Un progetto che mette ancor più a fuoco un aspetto chiave del suo cinema, quello della fruizione attiva. Già con le opere precedenti si delineava un’idea di film come sorta d'installazione interattiva capace di esistere solo attraverso la partecipazione spettatoriale: intervistato da Mosso, in occasione dell’uscita de Le quattro volte, Frammartino dichiarò di considerare il film come «un corpo morto che ha bisogno dello sguardo attivo dello spettatore per prendere vita». Con Alberi tutto questo evolve, in quanto lo spettatore si sente ancora di più «il polo fondamentale di un percorso di condivisione».
Le opere selezionate per il Concorso, da sempre rivolto con interesse alle varie espressioni di cinema del reale, sono testimonianza della vitalità della produzione di non fiction. Su tutte Feng Ai di Wang Bing. Ma anche Stop the Pounding Heart di Roberto Minervini regista marchigiano, emigrato da tempo negli Stati Uniti, prima a New York, poi a Houston, capace di gesti filmici in grado di ricostruire un’esperienza, che sono un darsi del mondo come percezione ogni volta diversa, magari mai nuova, eppure sempre straordinaria. Spazio speciale, quello del Fuori Concorso, a Claire Simon con Gare du Nord e Alberto Fasullo con Tir che, come Minervini, mettono alla prova il reale con gli strumenti della finzione attraverso due opere che parlano dell’Europa contemporanea e dei suoi confini.
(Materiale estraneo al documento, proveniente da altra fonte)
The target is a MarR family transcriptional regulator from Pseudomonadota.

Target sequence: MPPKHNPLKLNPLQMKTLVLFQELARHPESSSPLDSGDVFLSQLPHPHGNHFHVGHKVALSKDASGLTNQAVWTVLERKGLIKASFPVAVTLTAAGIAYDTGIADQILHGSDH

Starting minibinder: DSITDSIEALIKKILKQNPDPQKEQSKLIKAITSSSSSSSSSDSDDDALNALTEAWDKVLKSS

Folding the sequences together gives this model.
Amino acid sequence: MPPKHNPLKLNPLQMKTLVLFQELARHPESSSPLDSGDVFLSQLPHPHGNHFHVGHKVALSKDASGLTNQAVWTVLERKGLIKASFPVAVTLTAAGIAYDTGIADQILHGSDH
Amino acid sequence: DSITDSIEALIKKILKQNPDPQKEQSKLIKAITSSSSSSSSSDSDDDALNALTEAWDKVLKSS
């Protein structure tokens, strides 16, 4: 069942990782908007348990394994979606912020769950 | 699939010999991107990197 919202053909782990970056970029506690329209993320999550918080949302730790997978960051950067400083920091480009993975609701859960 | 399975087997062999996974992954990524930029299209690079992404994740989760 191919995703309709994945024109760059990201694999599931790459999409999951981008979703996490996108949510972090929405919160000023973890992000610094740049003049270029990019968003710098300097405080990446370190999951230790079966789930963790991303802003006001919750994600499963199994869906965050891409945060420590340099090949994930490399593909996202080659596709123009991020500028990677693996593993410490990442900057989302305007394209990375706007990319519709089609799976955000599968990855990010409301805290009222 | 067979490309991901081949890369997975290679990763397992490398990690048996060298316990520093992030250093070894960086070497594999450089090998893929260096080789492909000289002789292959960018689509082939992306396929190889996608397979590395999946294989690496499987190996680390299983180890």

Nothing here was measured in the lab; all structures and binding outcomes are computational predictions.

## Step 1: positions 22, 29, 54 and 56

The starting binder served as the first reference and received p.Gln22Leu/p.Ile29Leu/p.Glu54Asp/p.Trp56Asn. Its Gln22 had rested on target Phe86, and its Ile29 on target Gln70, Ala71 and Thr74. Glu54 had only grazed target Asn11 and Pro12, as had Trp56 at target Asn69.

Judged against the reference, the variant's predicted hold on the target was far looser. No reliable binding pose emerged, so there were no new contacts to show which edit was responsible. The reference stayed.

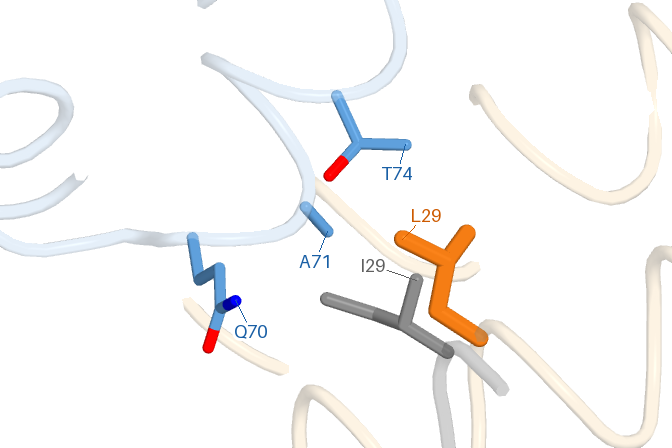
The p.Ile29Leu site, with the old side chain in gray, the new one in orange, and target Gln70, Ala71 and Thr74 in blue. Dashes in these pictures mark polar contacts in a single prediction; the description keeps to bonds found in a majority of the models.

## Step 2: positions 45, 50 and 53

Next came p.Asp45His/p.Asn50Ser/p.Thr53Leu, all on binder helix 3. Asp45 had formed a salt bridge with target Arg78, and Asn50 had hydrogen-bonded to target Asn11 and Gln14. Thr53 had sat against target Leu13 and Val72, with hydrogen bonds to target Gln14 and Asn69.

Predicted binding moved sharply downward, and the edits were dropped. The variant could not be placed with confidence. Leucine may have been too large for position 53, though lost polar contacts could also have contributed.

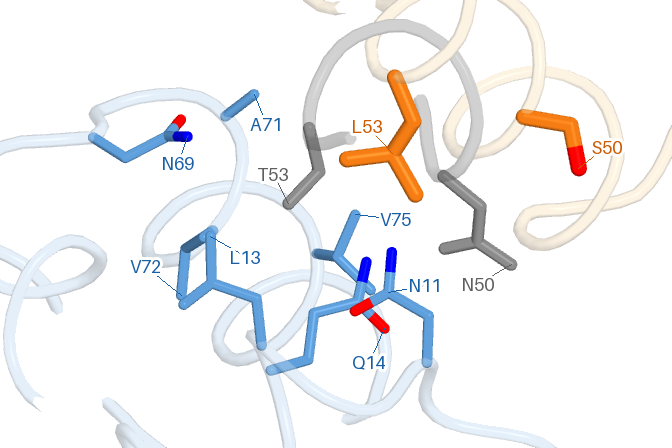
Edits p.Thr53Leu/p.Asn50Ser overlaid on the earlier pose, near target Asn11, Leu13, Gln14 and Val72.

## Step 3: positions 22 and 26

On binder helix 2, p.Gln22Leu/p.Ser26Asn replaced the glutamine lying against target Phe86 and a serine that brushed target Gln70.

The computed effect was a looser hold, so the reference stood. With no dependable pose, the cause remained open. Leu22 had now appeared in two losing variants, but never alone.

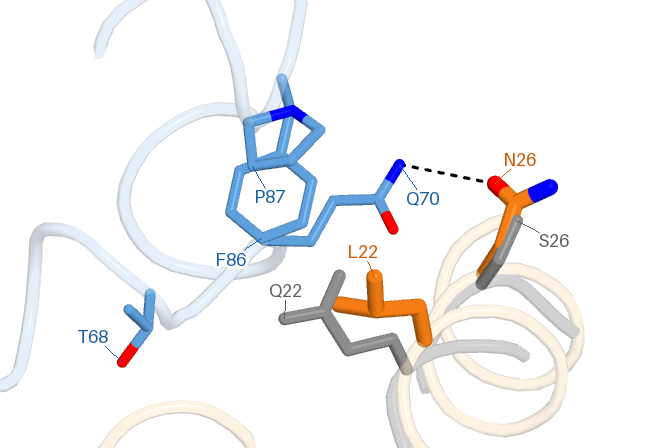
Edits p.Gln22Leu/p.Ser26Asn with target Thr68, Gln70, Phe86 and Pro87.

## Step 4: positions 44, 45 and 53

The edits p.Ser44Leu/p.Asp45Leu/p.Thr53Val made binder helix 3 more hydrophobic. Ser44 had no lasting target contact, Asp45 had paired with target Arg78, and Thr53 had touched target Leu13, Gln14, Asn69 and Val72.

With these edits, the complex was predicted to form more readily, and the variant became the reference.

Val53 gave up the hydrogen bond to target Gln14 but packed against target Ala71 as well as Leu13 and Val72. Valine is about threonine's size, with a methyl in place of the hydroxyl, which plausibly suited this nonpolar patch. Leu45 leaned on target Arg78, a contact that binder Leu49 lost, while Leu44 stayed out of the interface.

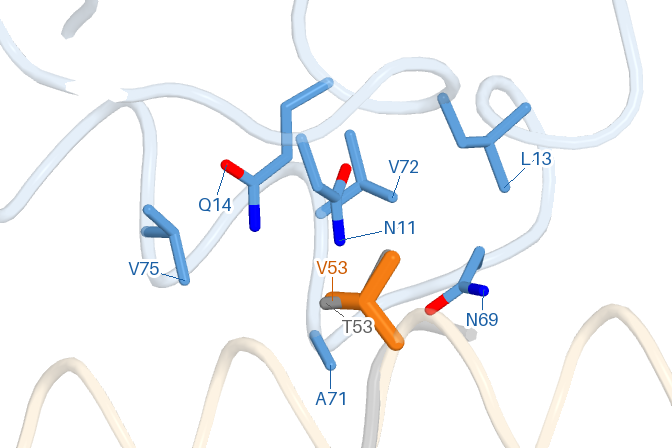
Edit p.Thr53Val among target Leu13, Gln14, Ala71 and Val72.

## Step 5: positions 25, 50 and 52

Ma Filmmaker non è soltanto il Concorso Internazionale. Merita attenzione la sezione Fuori Formato, dedicata al cinema di ricerca contemporaneo, dove si affrontano di petto i limiti e le possibilità dell’immagine cinematografica. Una linea di programma senza distinzioni di genere e durata, dedicata a lavori che esprimono la ridefinizione continua del cinema all’interno del continente visivo. Si va da Redemption di Miguel Gomes a Let Us Persevere in What We Have Resolved Before We Forget di Ben Russell, da Sto Lyko di Aran Hughes e Christina Koutsospyrou a O quinto Evanxeo de Gaspar Hauser, opera prima di Alberto Garcia.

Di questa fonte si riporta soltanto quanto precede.